Asphyx - Official Website - Interview - News


Necroceros

Netherlands Country of Origin: Netherlands

1. The Sole Cure Is Death
2. Molten Black Earth
3. Mount Skull
4. Knights Templar Stand
5. Three Years Of Famine
7. In Blazing Oceans
8. The Nameless Elite
9. Yield Or Die
10. Necroceros


Review by Felix on February 12, 2021.

Asphyx are back.

I apologize, this is probably the worst sentence in order to start a review. Let me begin again.

In football, there exists a great rivalry between Holland and Germany that started in 1974, but in metal, Dutch and Teutons are quite close. (Not much better, I admit.) Anyway, Asphyx is known to have a German compatriot smashing the drum set. Unfortunately, and this brings me immediately to my main criticism of Necroceros, this happens comparatively rarely on the new album. The deathhammer gives itself a break. For me, Asphyx have slowed down the tempo a bit too often and that's not enough. They also put the longest song, which is simultaneously one of the lamest and weakest, in the centre of the track list. It is a pity about the good, anti-Maoist lyrics of 'Three Years of Famine', but the piece breaks the flow of the album. Ironically, van Drunen said in an interview that he sometimes skips this song. I think I agree with that, although of course he didn't justify it with the lack of class of the title. Fortunately, there are also some very well-executed tracks.

Just take 'Molten Black Earth' with its Bolt Thrower riffing and groove. Of course you know the typical, tragic sounding riffs of the British legend. They deliver the perfect background music for a film scene in which a once proud warship slowly sinks into the deadly waters. 'Knights Templar Stand' is also pretty cool due to its double bass driven parts in the centre of the song and the casual and catchy main riff, which is somehow airy and heavy at the same time. Yet I have to say that I miss an adequate amount of tracks like 'Botox Implosion'. It relies on the speedy, murderous formula that already made songs like 'Deathhammer' or 'Wildland Fire' that great. This implosion marks a very nice explosion, but on 'Necroceros', it almost stands alone. The dominance of slow or medium-fast rhythms robs the album of some percent of its impulsiveness. In the past, you could count on the shorter songs to be deadly neckbreakers, sheer outbursts of hellish energy. Today, the relatively short 'The Nameless Elite' has a fast-paced section, but its average speed would not cause a stir on any German autobahn.
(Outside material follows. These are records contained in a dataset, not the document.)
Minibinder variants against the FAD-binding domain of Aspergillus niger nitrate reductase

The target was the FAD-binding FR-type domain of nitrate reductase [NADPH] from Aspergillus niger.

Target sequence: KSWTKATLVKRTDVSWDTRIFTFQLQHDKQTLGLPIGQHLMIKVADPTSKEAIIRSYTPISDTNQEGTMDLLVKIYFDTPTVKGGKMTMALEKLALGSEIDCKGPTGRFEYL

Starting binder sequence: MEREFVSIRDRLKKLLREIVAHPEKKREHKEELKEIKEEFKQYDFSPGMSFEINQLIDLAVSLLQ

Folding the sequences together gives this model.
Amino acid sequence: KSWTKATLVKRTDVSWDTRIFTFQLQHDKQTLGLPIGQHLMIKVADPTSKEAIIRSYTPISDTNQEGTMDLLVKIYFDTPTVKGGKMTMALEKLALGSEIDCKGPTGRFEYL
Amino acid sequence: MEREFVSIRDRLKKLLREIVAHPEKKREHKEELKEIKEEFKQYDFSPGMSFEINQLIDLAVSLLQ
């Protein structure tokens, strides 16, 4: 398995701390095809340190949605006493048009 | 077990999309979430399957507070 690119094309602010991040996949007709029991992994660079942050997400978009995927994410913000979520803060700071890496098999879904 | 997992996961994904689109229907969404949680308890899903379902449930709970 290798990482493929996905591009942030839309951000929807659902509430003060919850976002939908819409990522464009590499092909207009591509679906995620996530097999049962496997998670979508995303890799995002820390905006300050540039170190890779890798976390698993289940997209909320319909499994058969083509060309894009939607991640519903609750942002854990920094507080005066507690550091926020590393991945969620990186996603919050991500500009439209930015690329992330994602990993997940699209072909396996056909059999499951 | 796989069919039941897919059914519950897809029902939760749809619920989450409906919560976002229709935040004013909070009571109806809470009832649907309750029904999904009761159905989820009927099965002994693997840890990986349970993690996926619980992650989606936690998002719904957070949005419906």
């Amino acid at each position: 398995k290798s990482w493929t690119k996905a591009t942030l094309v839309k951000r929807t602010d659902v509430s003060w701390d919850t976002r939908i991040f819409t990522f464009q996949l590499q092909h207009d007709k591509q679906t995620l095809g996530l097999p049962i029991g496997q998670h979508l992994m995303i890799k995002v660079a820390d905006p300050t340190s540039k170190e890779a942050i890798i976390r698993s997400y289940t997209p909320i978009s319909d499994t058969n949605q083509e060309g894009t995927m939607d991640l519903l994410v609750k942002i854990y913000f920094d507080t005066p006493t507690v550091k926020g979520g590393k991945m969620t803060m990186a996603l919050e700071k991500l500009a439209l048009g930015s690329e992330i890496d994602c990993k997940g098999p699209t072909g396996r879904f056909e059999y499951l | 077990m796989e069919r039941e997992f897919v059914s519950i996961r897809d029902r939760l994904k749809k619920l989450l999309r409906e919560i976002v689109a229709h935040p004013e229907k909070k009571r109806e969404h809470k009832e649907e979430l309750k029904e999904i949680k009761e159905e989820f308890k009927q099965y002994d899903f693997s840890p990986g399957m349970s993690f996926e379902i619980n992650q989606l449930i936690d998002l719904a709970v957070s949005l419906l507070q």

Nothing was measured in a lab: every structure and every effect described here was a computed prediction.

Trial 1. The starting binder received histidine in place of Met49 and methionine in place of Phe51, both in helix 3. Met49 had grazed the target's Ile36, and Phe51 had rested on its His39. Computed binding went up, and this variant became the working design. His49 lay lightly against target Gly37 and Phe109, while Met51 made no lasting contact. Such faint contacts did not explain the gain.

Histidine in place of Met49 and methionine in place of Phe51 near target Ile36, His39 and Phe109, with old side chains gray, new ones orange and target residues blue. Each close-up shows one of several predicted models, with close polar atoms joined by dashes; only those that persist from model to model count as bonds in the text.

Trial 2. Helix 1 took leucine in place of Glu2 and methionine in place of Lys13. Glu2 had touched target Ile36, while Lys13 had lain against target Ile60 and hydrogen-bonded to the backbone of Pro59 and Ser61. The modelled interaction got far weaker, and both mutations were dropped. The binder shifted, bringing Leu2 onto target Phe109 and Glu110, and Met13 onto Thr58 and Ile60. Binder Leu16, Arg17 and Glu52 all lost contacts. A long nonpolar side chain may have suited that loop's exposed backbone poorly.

Yes, it’s true: with the focus on doomy tracks, Necroceros does not overflow with spontaneity. Aggravating the situation, 'In Blazing Oceans' extends the album without reinforcing it and 'Yield or Die' suffers from an underdeveloped individuality. The closing title track also does not deliver pure excitement. Yet it is a solid slow-moving song with insistent guitar lines that represents a full-length full of dragging cuts (and good, partly original lyrics) in an appropriate manner. Incidentally, it goes without saying that the production is flawless, Asphyx sound as they always have sounded since their comeback in 2009: voluminous, brute and relentless. Thus, the album is not disappointing, I’m happy that Asphyx is alive and healthy. But the long-players of their “death trilogy” from the years 2009, 2012 and 2016 were better and I guess a lot of fans with an affinity for high velocity will agree.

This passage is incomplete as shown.